There are significant differences in crime levels depending on the settlement. Most sex crimes in Queensland are experienced by women in the most isolated northern communities. Since the early 2000s, even official government sources have reported that domestic violence and sexual crimes have reached alarming levels in many Aboriginal settlements. Appropriate tools (Task Forces) were launched many years ago to prevent the escalation of violence. Deviance and cruelty became widely accepted as an integral part of life in Indigenous Australian settlements.

Edie Carter's (Aboriginal Women Speak Out) report, based on dozens of interviews conducted in communities around Adelaide, struck a chord with the public. He recalls gang rapes involving almost fifty rapists. Seven percent of the women interviewed were raped regularly, fifty percent of them were aged 21–28. Perpetrators were Indigenous Australians (forty-one percent) and whites (forty-two percent).

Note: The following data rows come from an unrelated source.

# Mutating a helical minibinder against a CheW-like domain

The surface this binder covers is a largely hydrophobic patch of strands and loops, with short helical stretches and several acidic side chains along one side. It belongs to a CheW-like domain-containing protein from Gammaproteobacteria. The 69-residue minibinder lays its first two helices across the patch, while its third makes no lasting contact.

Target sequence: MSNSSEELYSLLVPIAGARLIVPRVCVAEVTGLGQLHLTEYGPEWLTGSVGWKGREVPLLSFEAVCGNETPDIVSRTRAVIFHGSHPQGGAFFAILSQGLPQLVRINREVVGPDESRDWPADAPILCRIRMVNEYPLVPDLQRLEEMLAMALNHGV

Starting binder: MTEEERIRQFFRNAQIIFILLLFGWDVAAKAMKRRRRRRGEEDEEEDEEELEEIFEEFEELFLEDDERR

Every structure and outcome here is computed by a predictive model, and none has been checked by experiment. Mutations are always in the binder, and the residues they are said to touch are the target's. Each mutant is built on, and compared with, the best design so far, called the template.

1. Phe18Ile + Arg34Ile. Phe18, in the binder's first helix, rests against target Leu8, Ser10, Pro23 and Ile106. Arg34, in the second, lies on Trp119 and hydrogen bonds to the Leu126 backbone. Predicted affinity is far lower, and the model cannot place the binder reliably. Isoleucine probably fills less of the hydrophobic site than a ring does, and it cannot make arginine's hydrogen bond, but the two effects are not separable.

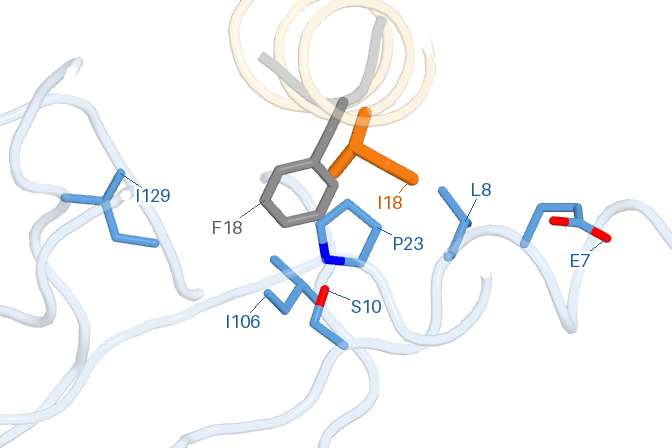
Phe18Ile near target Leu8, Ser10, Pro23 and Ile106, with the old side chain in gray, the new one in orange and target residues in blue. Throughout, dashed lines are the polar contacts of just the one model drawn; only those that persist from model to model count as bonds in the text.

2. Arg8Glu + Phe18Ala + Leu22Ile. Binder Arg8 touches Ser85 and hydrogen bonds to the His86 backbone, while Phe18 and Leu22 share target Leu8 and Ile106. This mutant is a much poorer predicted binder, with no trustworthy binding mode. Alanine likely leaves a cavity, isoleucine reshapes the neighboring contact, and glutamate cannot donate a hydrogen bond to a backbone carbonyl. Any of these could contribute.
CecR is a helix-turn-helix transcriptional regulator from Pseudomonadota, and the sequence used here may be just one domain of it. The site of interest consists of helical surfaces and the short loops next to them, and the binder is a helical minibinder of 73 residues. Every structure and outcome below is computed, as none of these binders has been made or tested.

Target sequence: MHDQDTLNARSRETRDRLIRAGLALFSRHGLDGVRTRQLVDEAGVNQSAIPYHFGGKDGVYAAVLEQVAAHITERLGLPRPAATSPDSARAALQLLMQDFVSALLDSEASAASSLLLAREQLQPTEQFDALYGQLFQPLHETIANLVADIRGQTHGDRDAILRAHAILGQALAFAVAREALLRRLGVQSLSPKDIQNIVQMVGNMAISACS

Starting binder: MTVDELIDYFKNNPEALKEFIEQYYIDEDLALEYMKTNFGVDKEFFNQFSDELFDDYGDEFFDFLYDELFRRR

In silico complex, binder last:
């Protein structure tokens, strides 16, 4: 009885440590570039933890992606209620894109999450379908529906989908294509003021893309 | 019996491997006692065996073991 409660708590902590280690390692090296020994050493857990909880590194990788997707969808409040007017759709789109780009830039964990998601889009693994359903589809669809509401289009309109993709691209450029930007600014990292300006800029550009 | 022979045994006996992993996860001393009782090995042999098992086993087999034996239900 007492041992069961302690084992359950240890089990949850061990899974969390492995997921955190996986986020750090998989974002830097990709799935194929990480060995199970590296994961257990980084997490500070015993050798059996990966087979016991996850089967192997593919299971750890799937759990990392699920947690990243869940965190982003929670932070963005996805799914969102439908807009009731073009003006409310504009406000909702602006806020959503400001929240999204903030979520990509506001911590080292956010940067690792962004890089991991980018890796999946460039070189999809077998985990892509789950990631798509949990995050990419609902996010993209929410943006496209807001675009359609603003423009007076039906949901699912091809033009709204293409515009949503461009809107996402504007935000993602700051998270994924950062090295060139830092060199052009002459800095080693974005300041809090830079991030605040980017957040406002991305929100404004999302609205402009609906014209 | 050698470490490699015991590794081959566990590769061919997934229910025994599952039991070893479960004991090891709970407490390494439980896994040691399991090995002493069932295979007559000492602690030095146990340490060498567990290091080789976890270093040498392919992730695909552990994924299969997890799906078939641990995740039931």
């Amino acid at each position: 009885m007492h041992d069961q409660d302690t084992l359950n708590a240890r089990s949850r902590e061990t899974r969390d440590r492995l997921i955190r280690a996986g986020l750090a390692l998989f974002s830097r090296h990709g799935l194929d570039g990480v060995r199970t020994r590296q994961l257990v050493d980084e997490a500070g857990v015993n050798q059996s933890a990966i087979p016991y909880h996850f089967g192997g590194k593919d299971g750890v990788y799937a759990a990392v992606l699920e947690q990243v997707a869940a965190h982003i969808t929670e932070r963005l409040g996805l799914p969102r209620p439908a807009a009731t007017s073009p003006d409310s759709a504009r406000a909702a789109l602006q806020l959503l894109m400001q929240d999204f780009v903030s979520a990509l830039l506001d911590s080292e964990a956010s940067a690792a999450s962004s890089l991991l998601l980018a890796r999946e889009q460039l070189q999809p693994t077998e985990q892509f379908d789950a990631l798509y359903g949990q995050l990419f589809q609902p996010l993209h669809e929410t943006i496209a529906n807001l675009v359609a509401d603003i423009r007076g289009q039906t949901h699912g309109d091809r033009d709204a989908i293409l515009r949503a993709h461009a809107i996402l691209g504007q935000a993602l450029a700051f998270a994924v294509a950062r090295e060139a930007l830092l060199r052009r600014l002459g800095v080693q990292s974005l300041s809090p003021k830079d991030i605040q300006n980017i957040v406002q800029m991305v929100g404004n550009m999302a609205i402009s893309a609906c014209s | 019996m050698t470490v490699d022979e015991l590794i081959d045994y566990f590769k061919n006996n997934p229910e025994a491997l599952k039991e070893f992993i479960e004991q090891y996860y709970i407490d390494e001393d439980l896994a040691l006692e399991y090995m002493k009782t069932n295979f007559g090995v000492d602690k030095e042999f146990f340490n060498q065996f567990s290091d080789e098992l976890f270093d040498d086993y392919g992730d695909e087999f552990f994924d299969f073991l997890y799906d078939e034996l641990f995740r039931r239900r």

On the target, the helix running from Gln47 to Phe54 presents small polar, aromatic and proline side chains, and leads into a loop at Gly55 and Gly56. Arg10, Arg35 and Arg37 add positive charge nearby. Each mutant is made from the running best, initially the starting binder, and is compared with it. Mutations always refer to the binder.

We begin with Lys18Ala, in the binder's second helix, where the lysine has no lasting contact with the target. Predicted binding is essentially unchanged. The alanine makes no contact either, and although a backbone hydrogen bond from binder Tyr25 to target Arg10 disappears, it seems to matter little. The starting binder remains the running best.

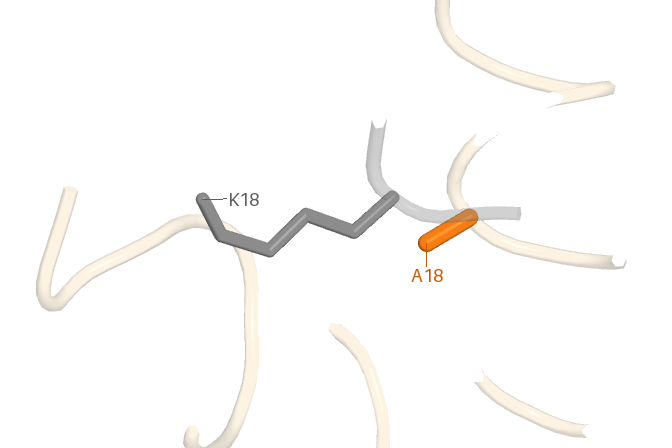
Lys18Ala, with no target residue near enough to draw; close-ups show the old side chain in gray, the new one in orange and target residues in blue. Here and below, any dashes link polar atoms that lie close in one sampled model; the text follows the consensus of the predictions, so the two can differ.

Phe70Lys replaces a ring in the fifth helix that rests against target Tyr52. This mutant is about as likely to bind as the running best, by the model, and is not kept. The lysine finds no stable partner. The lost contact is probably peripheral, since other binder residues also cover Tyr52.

Half of crimes occurred at home, and almost ninety percent of them were never reported. Out of shame and fear of revenge, but also out of fear of putting a partner, husband or father in prison. The crimes involving children remain the most hidden - from statistics and the outside world. The white man tries to find the reasons for this state of affairs and counteract it. The reasons seem obvious: the total marginalization of Indigenous Australians, deprivation of their right to land, which in turn led to the degradation of cultural tradition, the disappearance of tribal bonds, which previously - based on the natives' own law - worked fantastically. Promises broken by subsequent governments.

Rooted poverty, racism, alcohol and drugs, and against this background the male ego - already very strong in tradition - which, under the influence of stimulants, has become even "stronger", hopelessly cruel and out of control towards women and children. Many whites believe alcohol is responsible for violence. The aborigine is bad because he does not work (or works poorly) and does not value worldly goods. He is primitive, so he drinks, rapes and beats. I don't think anyone needs to be convinced that not all perpetrators of violence drink and many Indigenous Australians who drink are not aggressive.

Whites want to see things this way because alcohol was once their currency. Today it is a source of profit for… the Aboriginal Councils that run the bar system. It would be much healthier to hand them over to private hands. Profits from bars go to charity programs for children and… health funds. However and wherever these programs operate, it is easy to predict that the benefits they bring are outweighed by the devastation caused by the effects of alcoholism.